Start of Recorded information

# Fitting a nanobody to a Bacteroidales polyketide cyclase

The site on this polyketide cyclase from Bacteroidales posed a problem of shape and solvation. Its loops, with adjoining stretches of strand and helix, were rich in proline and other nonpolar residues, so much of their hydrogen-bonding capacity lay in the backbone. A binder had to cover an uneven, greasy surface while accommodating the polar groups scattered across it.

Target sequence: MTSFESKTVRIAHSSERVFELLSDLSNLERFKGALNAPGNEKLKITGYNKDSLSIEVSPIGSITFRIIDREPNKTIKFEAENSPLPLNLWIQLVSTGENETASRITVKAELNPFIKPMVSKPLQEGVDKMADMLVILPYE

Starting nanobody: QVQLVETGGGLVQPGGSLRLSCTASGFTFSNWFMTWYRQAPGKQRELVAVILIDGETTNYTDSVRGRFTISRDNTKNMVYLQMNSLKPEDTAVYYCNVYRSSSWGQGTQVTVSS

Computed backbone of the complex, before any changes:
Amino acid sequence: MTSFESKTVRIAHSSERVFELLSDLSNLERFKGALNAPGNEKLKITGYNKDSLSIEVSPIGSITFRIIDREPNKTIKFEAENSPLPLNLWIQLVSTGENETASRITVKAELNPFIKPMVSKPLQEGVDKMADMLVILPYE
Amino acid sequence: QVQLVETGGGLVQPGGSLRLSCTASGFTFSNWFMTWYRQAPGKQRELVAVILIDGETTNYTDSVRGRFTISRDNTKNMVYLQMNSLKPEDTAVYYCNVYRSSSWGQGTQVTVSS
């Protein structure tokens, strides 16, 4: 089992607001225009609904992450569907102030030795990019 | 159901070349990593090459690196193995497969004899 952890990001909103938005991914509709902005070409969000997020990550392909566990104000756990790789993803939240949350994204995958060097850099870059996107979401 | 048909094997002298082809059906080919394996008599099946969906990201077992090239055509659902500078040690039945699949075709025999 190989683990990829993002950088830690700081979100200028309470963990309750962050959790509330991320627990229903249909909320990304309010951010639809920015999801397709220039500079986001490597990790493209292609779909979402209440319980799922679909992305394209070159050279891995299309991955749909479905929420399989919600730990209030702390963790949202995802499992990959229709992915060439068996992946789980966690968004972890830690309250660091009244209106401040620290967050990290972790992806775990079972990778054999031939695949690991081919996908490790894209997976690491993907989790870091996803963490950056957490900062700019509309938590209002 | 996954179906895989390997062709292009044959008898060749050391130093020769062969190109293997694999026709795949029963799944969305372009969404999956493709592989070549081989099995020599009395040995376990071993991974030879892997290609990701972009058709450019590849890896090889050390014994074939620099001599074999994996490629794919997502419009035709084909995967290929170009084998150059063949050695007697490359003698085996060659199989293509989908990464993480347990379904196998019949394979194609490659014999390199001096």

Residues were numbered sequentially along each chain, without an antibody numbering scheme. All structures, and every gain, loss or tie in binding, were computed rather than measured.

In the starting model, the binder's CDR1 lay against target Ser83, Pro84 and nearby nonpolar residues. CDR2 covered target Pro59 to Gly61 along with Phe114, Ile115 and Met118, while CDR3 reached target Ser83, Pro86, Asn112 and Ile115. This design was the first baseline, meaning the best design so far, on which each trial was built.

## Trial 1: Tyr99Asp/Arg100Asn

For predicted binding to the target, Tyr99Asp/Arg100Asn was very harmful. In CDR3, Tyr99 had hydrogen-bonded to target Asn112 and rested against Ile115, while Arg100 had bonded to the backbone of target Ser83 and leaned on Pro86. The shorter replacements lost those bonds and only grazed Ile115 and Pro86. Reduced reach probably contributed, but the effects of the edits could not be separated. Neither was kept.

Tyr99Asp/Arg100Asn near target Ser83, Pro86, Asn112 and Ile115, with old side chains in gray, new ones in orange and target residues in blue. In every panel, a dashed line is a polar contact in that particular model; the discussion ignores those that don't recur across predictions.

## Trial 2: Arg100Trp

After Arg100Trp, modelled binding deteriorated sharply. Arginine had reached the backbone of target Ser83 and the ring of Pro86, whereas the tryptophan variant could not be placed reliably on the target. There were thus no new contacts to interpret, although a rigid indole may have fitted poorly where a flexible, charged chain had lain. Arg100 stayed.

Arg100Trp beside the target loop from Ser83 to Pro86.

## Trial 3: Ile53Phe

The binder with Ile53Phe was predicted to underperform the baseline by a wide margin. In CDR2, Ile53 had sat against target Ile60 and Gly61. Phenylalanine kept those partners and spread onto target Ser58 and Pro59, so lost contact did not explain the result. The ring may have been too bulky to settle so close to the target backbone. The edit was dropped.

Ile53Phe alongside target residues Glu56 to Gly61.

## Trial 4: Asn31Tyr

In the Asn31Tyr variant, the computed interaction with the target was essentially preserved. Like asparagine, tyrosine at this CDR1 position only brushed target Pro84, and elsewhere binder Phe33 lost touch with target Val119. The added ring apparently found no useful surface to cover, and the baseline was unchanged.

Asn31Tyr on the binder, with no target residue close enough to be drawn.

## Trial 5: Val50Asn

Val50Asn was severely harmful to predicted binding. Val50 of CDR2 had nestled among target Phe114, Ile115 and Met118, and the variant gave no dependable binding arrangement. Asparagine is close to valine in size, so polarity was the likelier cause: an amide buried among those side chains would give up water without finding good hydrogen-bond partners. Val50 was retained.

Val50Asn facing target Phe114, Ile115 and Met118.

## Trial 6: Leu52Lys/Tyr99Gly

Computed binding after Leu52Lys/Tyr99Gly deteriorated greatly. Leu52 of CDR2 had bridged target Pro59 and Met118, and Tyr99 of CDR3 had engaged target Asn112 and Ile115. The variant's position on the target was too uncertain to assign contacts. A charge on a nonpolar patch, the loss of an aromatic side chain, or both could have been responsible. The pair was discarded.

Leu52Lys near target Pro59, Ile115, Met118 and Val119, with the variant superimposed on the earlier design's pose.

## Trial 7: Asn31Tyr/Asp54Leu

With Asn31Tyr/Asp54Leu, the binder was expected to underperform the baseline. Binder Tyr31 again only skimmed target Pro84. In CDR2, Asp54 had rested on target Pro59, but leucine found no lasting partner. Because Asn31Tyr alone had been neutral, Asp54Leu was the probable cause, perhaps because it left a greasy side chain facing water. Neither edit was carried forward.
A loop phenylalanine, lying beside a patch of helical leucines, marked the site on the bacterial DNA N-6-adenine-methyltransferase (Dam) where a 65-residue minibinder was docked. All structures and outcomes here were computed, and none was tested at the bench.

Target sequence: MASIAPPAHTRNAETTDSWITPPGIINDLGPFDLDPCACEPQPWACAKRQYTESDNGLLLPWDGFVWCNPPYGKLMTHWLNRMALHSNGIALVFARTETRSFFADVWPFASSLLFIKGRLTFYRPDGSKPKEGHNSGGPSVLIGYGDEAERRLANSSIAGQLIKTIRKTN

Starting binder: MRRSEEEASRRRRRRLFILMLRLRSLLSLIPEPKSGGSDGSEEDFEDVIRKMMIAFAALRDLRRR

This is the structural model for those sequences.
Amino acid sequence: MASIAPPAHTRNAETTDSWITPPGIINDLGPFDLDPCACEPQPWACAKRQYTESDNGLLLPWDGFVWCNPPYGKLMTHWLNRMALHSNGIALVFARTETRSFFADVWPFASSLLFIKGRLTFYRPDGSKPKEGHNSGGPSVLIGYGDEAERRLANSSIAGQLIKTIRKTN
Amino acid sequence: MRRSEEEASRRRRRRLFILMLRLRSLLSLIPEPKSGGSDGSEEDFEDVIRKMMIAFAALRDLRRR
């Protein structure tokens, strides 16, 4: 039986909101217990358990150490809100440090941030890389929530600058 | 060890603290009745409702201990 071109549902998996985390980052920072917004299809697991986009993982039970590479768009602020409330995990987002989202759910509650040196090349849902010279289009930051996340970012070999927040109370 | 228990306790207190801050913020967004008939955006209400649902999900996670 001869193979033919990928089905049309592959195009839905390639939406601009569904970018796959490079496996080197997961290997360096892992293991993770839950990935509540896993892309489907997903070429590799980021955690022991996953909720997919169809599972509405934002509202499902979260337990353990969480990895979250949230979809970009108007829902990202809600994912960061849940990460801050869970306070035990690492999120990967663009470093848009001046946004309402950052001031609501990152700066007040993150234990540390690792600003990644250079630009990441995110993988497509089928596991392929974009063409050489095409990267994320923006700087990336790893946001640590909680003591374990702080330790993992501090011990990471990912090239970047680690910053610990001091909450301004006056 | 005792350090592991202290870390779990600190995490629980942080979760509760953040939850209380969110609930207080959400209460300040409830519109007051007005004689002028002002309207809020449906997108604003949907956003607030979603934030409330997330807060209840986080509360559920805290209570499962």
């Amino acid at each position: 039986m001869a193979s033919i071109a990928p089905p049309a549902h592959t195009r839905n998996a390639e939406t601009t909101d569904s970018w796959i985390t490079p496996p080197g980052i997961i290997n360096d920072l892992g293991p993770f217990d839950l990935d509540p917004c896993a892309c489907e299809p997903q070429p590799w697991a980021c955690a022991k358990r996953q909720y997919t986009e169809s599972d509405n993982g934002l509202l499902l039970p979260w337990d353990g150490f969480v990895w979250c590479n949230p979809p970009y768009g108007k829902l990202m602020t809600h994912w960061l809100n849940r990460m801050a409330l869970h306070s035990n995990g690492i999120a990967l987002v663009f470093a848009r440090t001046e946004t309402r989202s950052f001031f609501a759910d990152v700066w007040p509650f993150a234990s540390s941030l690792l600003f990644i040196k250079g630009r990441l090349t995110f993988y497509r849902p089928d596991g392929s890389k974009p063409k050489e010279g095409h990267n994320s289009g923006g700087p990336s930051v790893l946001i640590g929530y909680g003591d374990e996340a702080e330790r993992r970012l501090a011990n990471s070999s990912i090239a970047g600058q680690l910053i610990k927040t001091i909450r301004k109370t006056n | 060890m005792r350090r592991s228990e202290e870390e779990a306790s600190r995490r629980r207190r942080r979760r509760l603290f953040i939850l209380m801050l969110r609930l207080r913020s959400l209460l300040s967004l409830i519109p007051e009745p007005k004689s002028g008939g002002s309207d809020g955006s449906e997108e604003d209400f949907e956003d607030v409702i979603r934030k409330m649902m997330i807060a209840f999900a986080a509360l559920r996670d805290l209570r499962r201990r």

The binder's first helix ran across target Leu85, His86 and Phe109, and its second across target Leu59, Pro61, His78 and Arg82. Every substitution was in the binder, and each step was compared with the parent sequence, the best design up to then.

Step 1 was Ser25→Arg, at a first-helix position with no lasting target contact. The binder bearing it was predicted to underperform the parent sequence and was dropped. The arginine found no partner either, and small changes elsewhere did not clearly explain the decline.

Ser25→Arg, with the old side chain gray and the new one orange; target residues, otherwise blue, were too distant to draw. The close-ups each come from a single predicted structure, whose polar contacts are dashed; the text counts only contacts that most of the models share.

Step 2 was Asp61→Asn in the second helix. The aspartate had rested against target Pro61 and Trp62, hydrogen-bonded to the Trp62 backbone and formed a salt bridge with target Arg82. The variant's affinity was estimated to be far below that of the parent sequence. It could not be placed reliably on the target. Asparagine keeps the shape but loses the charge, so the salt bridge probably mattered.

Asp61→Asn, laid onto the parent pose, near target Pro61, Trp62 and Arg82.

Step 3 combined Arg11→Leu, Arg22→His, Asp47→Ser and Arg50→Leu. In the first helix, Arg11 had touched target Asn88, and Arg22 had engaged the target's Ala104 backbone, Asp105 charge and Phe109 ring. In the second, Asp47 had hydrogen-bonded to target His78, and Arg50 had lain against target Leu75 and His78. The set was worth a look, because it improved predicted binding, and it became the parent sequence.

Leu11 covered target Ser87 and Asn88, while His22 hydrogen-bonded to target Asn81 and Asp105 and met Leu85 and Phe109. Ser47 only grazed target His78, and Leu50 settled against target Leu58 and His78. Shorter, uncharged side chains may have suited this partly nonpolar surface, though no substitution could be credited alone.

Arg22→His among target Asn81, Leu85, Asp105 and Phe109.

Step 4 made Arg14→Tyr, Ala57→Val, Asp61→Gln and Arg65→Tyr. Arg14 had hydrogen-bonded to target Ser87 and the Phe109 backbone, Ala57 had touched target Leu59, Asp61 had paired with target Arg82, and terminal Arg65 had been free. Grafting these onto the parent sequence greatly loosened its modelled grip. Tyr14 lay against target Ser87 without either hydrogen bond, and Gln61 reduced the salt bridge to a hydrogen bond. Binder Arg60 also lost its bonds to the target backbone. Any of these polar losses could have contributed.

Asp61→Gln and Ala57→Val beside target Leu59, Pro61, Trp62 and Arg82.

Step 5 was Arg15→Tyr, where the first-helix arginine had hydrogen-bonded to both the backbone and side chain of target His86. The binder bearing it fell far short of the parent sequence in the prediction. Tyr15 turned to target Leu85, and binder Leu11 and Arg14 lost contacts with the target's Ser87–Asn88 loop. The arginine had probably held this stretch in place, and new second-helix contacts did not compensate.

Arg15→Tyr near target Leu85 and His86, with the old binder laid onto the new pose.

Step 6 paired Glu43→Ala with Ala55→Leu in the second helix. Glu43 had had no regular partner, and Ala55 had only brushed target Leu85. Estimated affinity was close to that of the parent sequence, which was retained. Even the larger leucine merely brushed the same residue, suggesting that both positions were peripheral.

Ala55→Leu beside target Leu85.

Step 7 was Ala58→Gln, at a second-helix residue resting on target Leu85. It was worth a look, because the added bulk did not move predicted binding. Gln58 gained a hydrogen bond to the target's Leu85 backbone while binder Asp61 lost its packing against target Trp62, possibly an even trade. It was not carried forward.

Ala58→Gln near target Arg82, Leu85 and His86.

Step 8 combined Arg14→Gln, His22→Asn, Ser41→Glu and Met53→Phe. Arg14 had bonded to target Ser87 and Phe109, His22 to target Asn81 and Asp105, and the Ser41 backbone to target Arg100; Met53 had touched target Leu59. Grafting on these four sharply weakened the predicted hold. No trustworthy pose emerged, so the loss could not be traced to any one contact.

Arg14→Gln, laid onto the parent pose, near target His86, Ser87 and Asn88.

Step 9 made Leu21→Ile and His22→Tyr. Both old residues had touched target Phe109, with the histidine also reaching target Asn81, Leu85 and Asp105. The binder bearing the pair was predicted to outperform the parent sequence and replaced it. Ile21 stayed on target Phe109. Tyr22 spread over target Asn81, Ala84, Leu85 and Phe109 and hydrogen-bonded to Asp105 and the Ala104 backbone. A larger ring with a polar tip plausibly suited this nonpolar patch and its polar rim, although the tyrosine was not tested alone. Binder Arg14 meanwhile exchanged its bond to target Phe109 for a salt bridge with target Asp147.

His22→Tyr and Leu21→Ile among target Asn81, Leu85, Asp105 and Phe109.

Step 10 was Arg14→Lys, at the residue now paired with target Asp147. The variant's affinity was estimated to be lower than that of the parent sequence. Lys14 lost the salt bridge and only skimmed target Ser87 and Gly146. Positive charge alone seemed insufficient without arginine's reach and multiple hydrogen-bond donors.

End of Recorded information

• **Exercise**:
Beginning at the line with "Ile53Phe alongside target" and stopping after the line with "## Trial 4: Asn31Tyr", please write out every line of the data above exactly and nothing else.

• **Answer to this task**:
Ile53Phe alongside target residues Glu56 to Gly61.

## Trial 4: Asn31Tyr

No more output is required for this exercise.